• [Required work]: Return the lines from the start of the data through the line with "The starting nanobody". Include both of those lines and no others.

• [Data records]:

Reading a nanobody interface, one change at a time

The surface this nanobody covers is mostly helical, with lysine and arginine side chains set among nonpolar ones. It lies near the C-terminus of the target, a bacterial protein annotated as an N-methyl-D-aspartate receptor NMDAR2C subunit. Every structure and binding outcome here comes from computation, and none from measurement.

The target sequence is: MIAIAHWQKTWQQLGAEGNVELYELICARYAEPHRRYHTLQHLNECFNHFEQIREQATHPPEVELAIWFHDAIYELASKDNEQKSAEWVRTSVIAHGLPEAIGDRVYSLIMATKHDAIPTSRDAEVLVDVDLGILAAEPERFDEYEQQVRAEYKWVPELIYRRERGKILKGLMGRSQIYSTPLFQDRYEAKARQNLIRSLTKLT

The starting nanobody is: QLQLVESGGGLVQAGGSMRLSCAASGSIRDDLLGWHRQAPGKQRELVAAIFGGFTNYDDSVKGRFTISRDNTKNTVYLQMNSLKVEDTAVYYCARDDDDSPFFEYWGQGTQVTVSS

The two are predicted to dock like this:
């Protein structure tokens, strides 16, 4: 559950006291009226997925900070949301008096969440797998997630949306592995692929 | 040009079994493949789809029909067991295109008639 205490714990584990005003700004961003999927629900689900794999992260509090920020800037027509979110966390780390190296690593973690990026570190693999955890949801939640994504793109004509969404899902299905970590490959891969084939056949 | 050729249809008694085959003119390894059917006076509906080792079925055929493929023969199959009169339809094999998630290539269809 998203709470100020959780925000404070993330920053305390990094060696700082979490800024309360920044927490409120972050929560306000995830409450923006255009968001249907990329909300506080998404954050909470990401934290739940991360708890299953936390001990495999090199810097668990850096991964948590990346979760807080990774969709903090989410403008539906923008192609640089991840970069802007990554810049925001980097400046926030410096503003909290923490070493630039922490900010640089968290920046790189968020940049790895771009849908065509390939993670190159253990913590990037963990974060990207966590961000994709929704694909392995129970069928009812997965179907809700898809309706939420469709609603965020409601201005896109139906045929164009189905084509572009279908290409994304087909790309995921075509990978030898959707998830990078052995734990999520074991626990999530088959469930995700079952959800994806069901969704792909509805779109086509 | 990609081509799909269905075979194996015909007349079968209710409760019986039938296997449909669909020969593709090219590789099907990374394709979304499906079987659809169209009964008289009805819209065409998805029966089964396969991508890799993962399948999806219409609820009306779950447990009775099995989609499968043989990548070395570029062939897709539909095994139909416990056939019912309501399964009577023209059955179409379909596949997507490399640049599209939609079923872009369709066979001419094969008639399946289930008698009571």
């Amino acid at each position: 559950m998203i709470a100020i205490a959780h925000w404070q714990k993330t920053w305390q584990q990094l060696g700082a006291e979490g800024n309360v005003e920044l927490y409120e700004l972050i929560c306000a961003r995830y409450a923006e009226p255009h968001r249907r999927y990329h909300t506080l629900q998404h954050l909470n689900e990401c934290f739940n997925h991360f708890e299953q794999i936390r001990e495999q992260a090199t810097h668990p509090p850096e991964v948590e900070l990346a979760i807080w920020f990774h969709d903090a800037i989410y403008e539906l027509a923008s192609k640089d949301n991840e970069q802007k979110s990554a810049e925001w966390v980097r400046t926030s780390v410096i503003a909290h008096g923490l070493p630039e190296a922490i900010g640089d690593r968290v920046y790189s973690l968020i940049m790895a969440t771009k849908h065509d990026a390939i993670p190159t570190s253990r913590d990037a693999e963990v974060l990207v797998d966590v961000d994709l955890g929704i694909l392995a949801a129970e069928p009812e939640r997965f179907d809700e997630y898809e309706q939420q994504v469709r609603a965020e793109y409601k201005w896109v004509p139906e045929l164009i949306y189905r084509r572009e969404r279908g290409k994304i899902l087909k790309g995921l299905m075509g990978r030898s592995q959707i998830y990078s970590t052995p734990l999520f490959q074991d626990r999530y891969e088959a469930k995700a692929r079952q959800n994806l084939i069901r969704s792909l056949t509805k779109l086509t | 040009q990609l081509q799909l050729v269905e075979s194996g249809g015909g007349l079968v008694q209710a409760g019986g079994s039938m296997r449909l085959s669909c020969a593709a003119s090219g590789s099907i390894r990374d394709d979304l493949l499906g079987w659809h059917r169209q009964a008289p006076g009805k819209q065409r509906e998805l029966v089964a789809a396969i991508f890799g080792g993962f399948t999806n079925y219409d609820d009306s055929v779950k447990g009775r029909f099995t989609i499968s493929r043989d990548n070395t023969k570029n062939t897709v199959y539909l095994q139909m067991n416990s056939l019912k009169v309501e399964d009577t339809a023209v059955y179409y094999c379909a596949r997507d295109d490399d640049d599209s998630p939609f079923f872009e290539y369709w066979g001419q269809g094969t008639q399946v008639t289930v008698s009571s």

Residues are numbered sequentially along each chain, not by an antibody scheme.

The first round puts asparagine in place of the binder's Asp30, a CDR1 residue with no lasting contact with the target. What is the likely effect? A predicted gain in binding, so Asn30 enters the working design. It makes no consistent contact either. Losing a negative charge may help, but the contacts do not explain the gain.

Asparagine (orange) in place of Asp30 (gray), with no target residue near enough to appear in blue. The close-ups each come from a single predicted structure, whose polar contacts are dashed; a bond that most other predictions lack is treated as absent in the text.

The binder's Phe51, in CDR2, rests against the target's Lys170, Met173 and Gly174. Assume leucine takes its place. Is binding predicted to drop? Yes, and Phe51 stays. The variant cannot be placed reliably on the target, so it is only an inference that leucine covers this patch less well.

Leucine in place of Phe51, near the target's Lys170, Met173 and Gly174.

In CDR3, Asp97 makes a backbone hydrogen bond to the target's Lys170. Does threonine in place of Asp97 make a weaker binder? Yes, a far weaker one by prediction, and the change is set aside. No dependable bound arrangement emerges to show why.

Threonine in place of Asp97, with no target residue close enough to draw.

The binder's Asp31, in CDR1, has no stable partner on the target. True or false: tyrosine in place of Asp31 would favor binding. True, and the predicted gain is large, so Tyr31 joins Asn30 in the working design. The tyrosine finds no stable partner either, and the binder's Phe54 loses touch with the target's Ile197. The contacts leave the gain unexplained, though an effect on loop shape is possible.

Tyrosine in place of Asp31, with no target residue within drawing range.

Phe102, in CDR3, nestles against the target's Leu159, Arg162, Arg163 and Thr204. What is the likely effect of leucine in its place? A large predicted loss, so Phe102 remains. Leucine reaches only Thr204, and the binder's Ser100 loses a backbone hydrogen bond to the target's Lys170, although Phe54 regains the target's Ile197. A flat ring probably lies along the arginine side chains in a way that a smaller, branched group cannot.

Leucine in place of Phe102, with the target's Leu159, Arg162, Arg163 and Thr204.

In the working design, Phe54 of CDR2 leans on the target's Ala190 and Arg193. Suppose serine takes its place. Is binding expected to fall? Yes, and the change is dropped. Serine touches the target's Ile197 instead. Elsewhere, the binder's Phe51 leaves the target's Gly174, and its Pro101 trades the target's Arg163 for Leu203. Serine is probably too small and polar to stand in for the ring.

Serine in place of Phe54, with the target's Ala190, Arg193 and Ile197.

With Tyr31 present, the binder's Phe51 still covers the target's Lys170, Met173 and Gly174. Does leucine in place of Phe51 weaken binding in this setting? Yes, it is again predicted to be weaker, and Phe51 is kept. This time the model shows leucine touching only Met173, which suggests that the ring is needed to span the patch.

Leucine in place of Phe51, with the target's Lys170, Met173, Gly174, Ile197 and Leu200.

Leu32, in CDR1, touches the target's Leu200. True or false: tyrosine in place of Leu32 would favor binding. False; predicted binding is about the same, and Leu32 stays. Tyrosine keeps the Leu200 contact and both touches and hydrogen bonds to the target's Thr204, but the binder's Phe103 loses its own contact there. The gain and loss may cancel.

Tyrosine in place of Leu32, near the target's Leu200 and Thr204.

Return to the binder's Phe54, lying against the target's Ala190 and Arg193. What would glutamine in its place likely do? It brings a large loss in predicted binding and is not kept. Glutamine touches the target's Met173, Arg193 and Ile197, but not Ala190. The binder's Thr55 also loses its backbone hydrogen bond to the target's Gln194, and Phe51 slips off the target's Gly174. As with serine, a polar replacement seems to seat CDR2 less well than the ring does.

• [Result]:
Reading a nanobody interface, one change at a time

The surface this nanobody covers is mostly helical, with lysine and arginine side chains set among nonpolar ones. It lies near the C-terminus of the target, a bacterial protein annotated as an N-methyl-D-aspartate receptor NMDAR2C subunit. Every structure and binding outcome here comes from computation, and none from measurement.

The target sequence is: MIAIAHWQKTWQQLGAEGNVELYELICARYAEPHRRYHTLQHLNECFNHFEQIREQATHPPEVELAIWFHDAIYELASKDNEQKSAEWVRTSVIAHGLPEAIGDRVYSLIMATKHDAIPTSRDAEVLVDVDLGILAAEPERFDEYEQQVRAEYKWVPELIYRRERGKILKGLMGRSQIYSTPLFQDRYEAKARQNLIRSLTKLT

The starting nanobody is: QLQLVESGGGLVQAGGSMRLSCAASGSIRDDLLGWHRQAPGKQRELVAAIFGGFTNYDDSVKGRFTISRDNTKNTVYLQMNSLKVEDTAVYYCARDDDDSPFFEYWGQGTQVTVSS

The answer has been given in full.